Where Y_t represents the number of deaths on day t; α is the intercept; the cross-basis function generated by DLNM was used for the daily average temperature with a natural cubic spline function (NS) by placing three knots at the 10th, 50th, and 90th percentiles of temperature, and an NS for the lag dimension (up to 14 days); β is the coefficient; μ_it indicates the covariates, including relative humidity and two major air pollutants (PM_2.5 and O₃), which were adjusted using NS with three df; DOW_t is the day of the week. The parameters used in the DLNM model and the strategy for sensitivity analyses were similar to those used in our previous work⁸.

Projections of future temperature-related mortality

To estimate the temperature-related mortality burden in 2020−2099, we incorporated 27 GCMs of CMIP6 to simulate the daily mean temperature using the historical temperature–mortality relationship. We calculated the daily number of deaths from mean temperature exposure under different climate change scenarios. Daily non-optimal temperature (cold, heat, and net)-related mortality in the four different climate change scenarios was calculated using the daily number of deaths and the attributable fraction of non-optimal temperature, which was calculated as follows (3):

$${\triangle M}_{j}={M}_{j}\times ({{{\mathrm{RR}}}}_{j}-1)/{{{\mathrm{RR}}}}_{j}$$

(3)

Where, \(\triangle M\) represents the number of cold- or heat-related deaths in a future day (defined as temperatures below or above the MMT; MMT was defined as the specific temperature associated with the lowest mortality risk); M represents the number of deaths on each age group (65−79, 80−89, 90+) on a certain day in the future; j is the age group (65−79, 80−89, 90+); RR represents the mortality relative risk of the projected daily mean temperature relative to MMT. The sum of excess deaths for all cold and hot days is the number of deaths attributed to cold and heat, respectively, and the sum of both is the net effect of cold and heat. The attributable fraction (AF) was calculated by dividing the number of deaths attributed to non-optimal temperatures (i.e., cold and heat) by the total number of deaths. Monte Carlo simulations generating 1000 samples by assuming a multivariate normal distribution for the coefficients derived from the cross-basis function were computed to produce the empirical confidence intervals.

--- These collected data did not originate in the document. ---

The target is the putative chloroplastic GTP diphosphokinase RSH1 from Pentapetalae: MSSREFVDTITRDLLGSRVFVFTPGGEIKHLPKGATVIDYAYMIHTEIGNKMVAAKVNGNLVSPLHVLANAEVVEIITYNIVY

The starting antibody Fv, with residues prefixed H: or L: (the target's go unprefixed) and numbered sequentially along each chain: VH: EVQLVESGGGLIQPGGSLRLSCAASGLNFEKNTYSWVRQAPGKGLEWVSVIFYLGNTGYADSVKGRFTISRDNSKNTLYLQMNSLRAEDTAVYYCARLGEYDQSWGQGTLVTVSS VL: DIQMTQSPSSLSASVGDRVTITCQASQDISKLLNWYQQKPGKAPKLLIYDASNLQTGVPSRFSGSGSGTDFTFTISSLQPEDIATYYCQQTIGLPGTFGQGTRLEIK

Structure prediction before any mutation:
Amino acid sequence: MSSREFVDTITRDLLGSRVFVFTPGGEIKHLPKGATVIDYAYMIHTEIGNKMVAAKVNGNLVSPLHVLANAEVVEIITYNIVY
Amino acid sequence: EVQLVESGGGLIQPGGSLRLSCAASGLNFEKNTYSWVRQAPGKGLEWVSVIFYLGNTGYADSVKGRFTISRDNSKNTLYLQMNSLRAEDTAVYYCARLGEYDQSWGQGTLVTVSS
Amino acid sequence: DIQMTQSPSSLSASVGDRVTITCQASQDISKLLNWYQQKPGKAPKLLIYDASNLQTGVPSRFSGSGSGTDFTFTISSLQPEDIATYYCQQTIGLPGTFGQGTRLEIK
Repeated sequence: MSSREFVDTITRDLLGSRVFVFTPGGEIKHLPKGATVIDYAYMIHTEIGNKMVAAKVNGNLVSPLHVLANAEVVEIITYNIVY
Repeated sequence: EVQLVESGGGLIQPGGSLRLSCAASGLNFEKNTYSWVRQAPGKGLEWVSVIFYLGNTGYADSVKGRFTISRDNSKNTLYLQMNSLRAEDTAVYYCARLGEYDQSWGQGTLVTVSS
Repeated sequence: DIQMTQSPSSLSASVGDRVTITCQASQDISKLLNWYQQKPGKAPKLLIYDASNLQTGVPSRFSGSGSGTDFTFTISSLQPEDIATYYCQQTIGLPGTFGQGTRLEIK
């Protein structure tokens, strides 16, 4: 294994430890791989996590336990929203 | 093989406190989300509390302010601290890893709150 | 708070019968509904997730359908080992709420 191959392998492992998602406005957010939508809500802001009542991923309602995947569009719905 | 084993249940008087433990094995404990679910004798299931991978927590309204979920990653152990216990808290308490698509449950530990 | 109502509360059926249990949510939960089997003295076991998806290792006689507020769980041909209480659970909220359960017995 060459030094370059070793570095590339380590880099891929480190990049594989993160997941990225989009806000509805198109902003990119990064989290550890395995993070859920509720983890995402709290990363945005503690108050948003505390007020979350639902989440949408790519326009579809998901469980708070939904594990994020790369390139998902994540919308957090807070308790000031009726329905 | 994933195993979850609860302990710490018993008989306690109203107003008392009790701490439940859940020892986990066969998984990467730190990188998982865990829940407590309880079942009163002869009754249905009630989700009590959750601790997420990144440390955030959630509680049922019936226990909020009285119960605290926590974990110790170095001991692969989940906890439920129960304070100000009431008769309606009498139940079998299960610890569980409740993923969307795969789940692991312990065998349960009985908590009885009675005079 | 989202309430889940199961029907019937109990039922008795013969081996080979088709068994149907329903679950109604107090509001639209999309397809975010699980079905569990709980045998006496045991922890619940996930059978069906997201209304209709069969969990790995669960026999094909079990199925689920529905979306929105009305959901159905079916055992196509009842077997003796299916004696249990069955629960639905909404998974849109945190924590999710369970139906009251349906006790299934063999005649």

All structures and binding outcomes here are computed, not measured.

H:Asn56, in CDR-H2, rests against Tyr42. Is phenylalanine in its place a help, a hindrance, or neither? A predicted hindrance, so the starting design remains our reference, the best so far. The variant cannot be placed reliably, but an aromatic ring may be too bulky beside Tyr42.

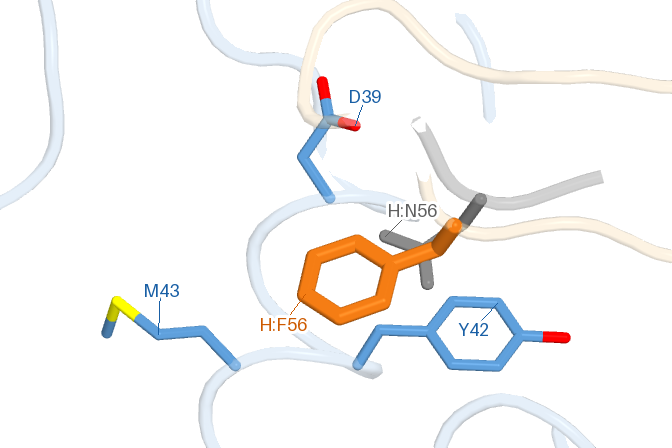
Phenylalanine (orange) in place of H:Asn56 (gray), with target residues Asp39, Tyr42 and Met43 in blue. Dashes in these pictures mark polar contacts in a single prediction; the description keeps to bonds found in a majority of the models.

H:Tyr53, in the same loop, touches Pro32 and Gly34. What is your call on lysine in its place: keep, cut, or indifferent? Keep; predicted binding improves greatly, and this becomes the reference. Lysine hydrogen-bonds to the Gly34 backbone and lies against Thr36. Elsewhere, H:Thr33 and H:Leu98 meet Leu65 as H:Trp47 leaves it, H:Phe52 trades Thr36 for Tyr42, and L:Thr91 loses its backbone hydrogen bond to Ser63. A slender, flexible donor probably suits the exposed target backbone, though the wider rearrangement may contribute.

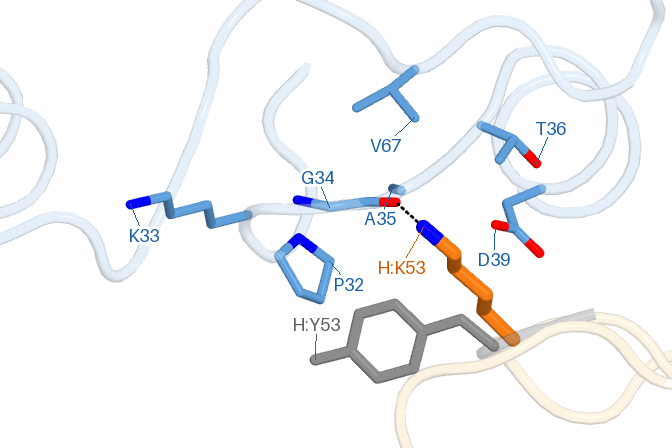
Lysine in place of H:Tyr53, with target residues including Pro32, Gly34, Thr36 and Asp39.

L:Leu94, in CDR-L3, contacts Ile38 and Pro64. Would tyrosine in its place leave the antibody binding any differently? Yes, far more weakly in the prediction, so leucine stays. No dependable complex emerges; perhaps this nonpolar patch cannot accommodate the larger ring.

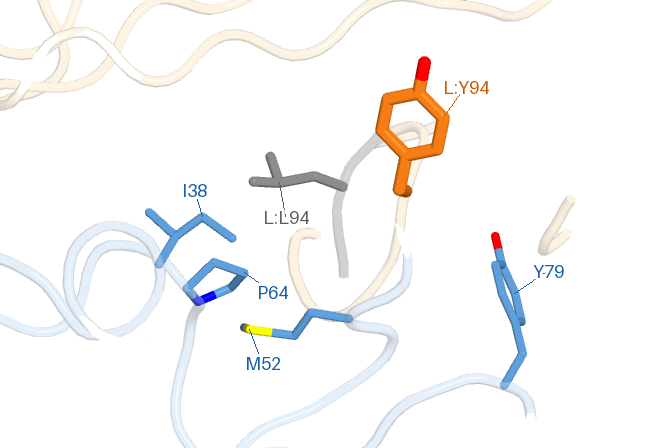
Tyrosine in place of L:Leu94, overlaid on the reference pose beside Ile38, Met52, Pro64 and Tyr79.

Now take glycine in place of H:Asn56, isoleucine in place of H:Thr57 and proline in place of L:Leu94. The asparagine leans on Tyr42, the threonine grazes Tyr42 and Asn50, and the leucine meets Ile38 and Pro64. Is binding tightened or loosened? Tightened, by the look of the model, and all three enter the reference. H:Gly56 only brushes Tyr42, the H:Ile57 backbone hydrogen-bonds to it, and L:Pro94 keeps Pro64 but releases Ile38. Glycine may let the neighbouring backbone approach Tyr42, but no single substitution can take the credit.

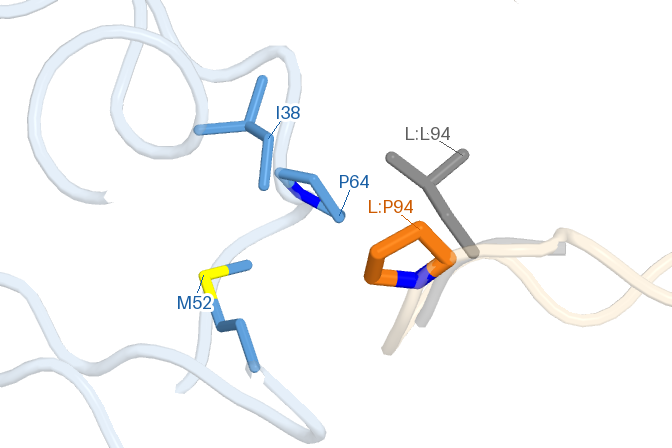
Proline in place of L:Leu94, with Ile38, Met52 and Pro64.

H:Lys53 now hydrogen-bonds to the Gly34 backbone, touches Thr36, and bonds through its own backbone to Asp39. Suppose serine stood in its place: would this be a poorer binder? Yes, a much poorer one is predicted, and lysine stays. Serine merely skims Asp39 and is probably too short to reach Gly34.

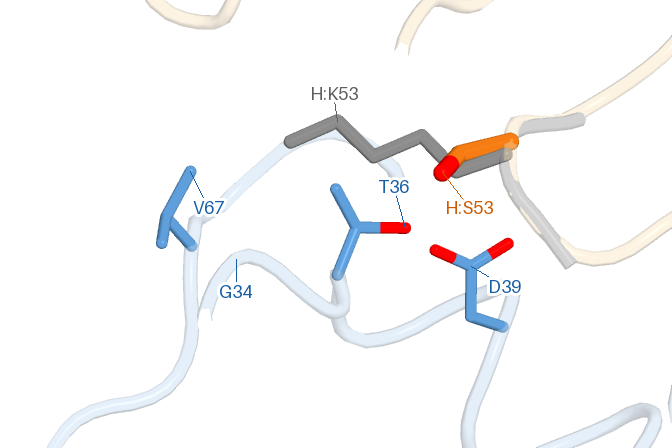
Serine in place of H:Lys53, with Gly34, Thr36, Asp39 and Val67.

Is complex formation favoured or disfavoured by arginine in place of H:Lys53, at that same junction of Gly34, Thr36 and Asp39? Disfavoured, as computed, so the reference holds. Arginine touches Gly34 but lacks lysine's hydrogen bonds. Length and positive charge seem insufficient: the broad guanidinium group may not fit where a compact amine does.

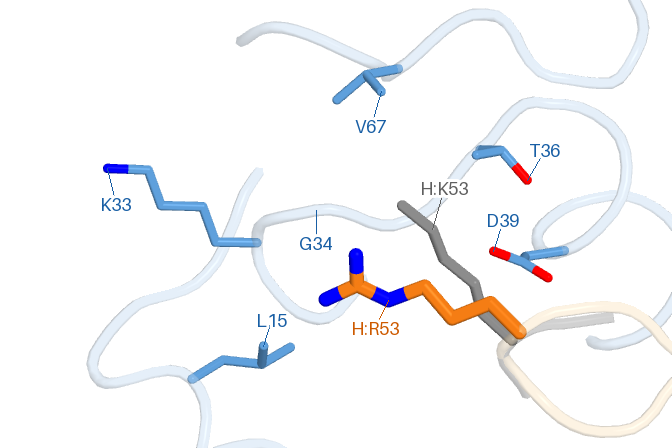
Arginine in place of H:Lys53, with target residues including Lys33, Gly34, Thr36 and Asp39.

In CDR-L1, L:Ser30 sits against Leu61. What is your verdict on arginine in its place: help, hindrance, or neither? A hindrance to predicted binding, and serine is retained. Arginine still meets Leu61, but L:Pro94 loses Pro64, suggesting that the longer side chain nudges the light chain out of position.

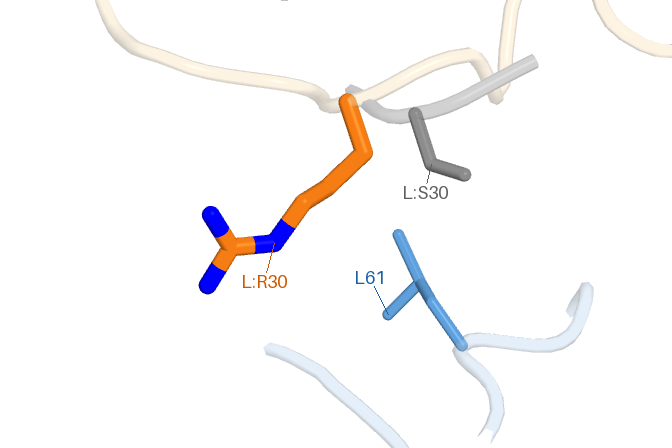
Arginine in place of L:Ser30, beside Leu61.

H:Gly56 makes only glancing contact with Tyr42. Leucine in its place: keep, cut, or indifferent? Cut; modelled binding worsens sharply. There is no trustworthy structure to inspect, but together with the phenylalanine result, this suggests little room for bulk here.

The independent effects of advanced aging and climate change were defined by assuming no climate change or no population changes, respectively. Under the scenario of no climate change, the RR of daily cold- and heat-related mortality did not differ from that during the historical period. Under the scenario of no population changes, the number of deaths at 65−79, 80−89, and 90+ years (M_j) did not differ from that during the historical period. The interactive effect was defined under scenarios of climate change and advanced aging, in which RR_j was calculated by comparing the projected daily mean temperature to the MMT, and M_j was estimated based on the projections of age structure changes obtained in the previous step.